What you have to do: Please quote exactly the lines below from the line containing "HC F33Y near" to the line containing "## Round 2: HC D107N and LC T55V", both lines included, and nothing else.

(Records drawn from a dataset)
--------------------

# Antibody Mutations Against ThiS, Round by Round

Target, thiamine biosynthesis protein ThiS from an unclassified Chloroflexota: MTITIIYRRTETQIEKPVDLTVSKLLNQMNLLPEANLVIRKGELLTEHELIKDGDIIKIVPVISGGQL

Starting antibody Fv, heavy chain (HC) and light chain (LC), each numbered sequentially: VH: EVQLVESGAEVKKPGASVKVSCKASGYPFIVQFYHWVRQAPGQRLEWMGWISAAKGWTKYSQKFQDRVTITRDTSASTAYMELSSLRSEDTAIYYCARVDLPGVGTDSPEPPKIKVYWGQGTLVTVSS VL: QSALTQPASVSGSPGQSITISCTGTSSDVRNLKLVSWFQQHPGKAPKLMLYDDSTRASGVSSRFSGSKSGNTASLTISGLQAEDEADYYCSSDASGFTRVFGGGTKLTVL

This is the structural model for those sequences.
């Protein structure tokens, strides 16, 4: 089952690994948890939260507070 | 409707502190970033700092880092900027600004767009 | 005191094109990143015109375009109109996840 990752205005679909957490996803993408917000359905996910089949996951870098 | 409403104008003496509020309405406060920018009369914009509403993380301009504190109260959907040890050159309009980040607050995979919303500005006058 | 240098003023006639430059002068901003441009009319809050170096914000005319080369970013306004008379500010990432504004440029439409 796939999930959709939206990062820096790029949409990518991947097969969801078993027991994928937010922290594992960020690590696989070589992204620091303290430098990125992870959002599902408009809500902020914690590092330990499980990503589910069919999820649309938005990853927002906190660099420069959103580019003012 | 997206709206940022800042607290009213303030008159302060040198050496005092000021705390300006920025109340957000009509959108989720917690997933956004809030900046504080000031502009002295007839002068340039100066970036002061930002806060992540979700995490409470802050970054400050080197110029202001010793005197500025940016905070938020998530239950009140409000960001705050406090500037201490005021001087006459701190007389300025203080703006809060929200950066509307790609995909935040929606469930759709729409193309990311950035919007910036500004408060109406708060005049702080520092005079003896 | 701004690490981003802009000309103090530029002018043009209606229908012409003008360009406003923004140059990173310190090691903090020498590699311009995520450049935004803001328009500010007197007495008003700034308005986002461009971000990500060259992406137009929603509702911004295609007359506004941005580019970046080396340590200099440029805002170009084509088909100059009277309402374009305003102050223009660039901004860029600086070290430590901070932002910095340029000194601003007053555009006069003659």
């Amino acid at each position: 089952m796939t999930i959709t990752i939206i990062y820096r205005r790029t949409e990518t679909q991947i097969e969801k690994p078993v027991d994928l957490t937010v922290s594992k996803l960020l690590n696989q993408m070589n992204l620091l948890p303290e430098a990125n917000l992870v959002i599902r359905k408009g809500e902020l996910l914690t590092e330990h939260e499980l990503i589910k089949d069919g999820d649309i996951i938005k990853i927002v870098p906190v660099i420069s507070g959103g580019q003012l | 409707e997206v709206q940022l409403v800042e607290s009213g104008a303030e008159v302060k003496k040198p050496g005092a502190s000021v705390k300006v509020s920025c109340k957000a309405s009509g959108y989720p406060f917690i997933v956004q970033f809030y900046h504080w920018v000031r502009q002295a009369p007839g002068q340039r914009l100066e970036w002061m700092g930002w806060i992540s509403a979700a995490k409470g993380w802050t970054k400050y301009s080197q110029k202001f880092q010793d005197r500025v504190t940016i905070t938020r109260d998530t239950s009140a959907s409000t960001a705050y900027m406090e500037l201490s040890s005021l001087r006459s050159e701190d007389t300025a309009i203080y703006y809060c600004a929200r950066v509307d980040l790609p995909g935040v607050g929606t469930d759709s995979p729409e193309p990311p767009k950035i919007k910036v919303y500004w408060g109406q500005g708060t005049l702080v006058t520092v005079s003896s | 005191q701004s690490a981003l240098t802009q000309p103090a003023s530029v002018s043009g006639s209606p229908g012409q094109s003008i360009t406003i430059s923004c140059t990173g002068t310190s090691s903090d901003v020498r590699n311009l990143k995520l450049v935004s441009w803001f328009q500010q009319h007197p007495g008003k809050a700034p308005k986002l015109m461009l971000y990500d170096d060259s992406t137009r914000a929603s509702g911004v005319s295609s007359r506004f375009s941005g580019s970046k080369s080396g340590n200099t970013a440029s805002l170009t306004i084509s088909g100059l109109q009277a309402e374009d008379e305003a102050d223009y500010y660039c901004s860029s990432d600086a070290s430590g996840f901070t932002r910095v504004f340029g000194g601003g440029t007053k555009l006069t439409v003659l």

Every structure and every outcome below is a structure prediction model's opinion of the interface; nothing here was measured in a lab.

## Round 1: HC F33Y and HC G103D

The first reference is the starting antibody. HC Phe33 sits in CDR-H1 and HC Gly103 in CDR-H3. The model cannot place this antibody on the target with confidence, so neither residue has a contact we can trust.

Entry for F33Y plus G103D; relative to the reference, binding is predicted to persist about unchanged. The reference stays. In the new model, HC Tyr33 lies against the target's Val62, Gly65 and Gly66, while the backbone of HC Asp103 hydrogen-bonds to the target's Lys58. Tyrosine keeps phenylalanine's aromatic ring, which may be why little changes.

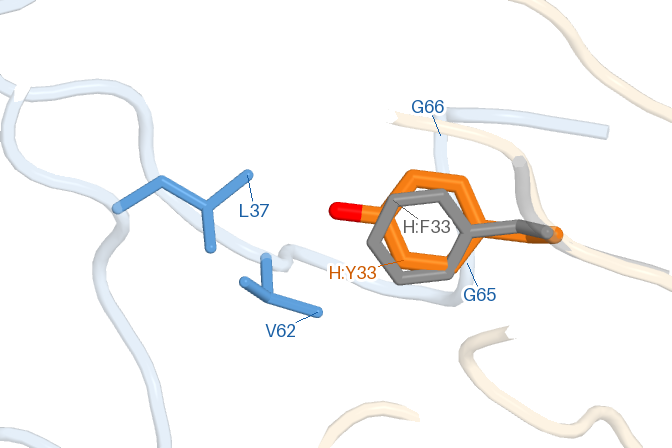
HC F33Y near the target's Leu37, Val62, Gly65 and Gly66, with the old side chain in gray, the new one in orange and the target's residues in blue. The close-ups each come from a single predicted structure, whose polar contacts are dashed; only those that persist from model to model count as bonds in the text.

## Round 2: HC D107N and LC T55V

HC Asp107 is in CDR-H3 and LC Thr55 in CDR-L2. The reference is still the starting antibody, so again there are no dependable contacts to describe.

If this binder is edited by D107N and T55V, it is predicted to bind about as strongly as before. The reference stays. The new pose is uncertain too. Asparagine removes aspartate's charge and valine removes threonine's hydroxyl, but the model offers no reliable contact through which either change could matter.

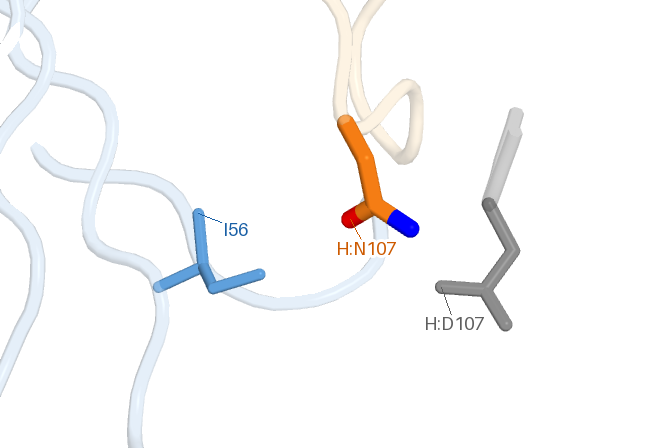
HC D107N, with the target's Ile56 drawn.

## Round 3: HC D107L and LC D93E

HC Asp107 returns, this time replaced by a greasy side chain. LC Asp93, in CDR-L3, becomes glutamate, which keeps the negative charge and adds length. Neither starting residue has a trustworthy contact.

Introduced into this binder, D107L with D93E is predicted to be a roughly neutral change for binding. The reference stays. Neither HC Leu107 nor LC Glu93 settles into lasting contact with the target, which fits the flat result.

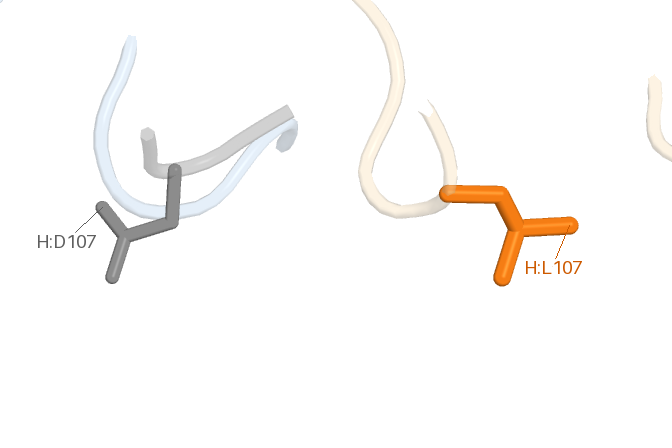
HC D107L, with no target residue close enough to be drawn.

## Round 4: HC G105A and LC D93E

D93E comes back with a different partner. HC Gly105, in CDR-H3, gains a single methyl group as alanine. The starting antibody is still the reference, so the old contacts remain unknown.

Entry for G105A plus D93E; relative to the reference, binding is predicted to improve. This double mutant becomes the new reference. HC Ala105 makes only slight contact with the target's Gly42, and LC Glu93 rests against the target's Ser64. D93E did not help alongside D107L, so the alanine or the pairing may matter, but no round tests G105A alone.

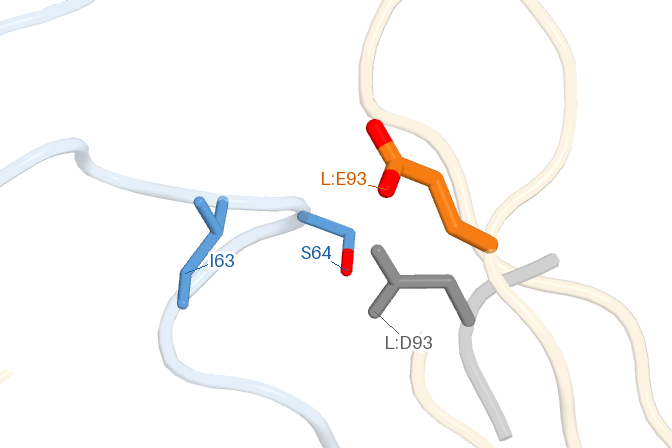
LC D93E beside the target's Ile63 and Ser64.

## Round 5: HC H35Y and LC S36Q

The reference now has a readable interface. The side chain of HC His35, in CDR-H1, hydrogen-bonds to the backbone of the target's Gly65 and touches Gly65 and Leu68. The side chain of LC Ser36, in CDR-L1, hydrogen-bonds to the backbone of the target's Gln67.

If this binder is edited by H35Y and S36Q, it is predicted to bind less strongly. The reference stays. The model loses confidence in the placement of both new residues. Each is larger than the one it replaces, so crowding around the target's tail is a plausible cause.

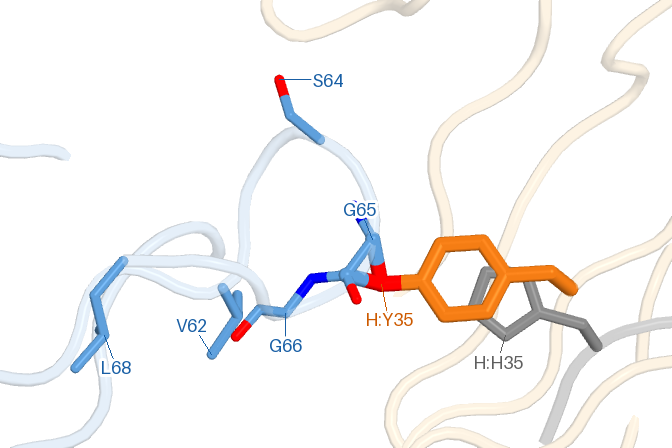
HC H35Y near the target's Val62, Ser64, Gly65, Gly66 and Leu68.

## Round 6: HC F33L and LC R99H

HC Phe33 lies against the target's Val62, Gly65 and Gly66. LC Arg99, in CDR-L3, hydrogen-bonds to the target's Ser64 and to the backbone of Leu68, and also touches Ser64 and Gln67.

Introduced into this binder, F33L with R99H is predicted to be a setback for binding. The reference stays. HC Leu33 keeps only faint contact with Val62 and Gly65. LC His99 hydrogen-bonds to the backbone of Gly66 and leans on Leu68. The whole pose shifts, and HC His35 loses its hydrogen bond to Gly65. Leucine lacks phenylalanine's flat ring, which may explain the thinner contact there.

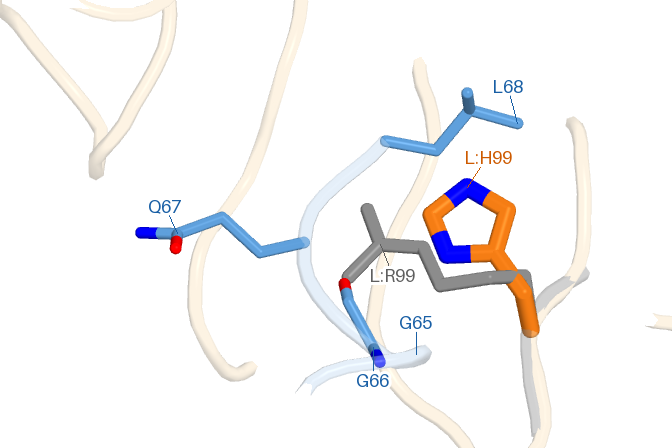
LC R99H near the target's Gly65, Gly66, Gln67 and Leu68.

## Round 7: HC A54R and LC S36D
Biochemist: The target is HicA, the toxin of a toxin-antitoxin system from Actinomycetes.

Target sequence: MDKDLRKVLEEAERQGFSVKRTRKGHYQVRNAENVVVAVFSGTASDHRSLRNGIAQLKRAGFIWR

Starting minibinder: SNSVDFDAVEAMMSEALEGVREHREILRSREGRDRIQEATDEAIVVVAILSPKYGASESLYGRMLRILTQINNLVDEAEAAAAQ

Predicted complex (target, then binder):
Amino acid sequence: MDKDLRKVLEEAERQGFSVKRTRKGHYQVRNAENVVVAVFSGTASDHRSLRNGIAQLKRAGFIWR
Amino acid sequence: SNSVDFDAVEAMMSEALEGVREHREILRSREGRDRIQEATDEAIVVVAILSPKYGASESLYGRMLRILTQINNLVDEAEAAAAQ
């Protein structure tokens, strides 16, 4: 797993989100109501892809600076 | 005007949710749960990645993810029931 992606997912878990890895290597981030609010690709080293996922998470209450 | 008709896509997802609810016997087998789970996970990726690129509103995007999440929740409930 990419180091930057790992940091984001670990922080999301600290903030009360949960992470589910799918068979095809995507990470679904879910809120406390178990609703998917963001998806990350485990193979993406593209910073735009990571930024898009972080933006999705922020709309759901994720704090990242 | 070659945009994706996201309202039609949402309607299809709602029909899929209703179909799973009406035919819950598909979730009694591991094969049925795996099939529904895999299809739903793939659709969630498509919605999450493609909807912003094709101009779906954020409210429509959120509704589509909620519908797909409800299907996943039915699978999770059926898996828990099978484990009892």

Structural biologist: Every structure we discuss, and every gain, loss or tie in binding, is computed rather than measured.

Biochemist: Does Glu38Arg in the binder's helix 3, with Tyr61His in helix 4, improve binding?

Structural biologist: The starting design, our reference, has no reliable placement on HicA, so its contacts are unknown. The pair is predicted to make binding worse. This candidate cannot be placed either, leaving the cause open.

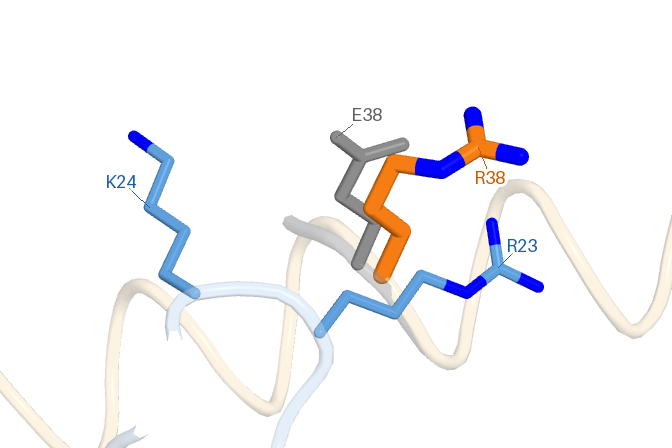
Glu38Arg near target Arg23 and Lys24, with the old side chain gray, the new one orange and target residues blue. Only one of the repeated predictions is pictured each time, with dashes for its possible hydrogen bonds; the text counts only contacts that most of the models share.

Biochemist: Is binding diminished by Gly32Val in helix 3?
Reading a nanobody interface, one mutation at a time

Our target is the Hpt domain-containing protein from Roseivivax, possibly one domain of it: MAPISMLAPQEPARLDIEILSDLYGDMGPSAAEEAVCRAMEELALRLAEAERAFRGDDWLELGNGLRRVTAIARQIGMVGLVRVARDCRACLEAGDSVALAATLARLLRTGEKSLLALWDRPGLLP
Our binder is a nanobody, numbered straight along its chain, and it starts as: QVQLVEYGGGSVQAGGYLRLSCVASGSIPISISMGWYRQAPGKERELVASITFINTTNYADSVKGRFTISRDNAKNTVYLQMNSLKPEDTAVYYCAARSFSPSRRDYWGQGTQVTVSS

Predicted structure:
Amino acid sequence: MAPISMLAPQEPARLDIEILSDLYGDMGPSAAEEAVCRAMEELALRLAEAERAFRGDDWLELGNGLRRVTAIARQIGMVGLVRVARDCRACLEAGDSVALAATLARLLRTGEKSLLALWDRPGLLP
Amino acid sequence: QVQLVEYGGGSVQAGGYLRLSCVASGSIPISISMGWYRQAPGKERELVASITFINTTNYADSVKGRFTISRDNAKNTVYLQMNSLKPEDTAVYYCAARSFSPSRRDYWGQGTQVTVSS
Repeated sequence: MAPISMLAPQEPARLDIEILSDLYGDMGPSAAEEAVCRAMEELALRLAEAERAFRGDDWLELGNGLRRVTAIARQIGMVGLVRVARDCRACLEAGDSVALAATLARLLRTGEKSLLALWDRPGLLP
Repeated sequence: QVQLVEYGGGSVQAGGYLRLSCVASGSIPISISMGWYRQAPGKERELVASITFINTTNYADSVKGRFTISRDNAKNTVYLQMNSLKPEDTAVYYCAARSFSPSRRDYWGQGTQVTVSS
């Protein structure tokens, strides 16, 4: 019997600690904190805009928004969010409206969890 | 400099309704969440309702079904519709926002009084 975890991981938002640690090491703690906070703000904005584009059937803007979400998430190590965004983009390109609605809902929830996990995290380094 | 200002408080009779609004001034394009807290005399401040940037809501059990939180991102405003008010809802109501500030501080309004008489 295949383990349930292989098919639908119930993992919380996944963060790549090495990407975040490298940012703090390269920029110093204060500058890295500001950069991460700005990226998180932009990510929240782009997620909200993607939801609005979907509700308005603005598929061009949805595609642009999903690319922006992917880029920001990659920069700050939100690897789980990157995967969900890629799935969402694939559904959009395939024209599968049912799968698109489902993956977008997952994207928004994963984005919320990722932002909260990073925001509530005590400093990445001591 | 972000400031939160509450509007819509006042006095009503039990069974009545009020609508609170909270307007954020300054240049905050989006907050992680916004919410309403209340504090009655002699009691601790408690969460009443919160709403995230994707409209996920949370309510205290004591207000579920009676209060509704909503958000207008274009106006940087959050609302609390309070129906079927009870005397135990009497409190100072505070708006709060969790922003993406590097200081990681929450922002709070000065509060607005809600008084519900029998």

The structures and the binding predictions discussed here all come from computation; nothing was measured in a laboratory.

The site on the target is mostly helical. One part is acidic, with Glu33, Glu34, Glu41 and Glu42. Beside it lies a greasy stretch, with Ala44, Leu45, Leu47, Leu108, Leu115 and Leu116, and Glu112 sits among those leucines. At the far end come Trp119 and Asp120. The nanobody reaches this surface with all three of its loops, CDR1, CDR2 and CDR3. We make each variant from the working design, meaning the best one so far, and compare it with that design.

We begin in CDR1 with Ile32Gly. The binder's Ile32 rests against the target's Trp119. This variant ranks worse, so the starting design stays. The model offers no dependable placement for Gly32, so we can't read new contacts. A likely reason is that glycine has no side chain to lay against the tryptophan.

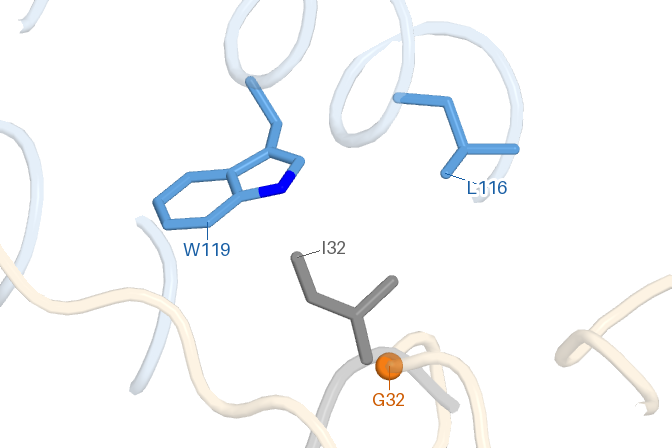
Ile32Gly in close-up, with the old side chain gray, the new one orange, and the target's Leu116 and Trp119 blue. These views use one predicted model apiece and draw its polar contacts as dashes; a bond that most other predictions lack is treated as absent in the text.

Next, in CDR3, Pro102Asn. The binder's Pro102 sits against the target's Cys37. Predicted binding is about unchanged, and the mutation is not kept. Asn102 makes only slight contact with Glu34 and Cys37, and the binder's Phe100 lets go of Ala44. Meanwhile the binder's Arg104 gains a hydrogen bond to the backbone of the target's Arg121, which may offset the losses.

--------------------

Result for this exercise:
HC F33Y near the target's Leu37, Val62, Gly65 and Gly66, with the old side chain in gray, the new one in orange and the target's residues in blue. The close-ups each come from a single predicted structure, whose polar contacts are dashed; only those that persist from model to model count as bonds in the text.

## Round 2: HC D107N and LC T55V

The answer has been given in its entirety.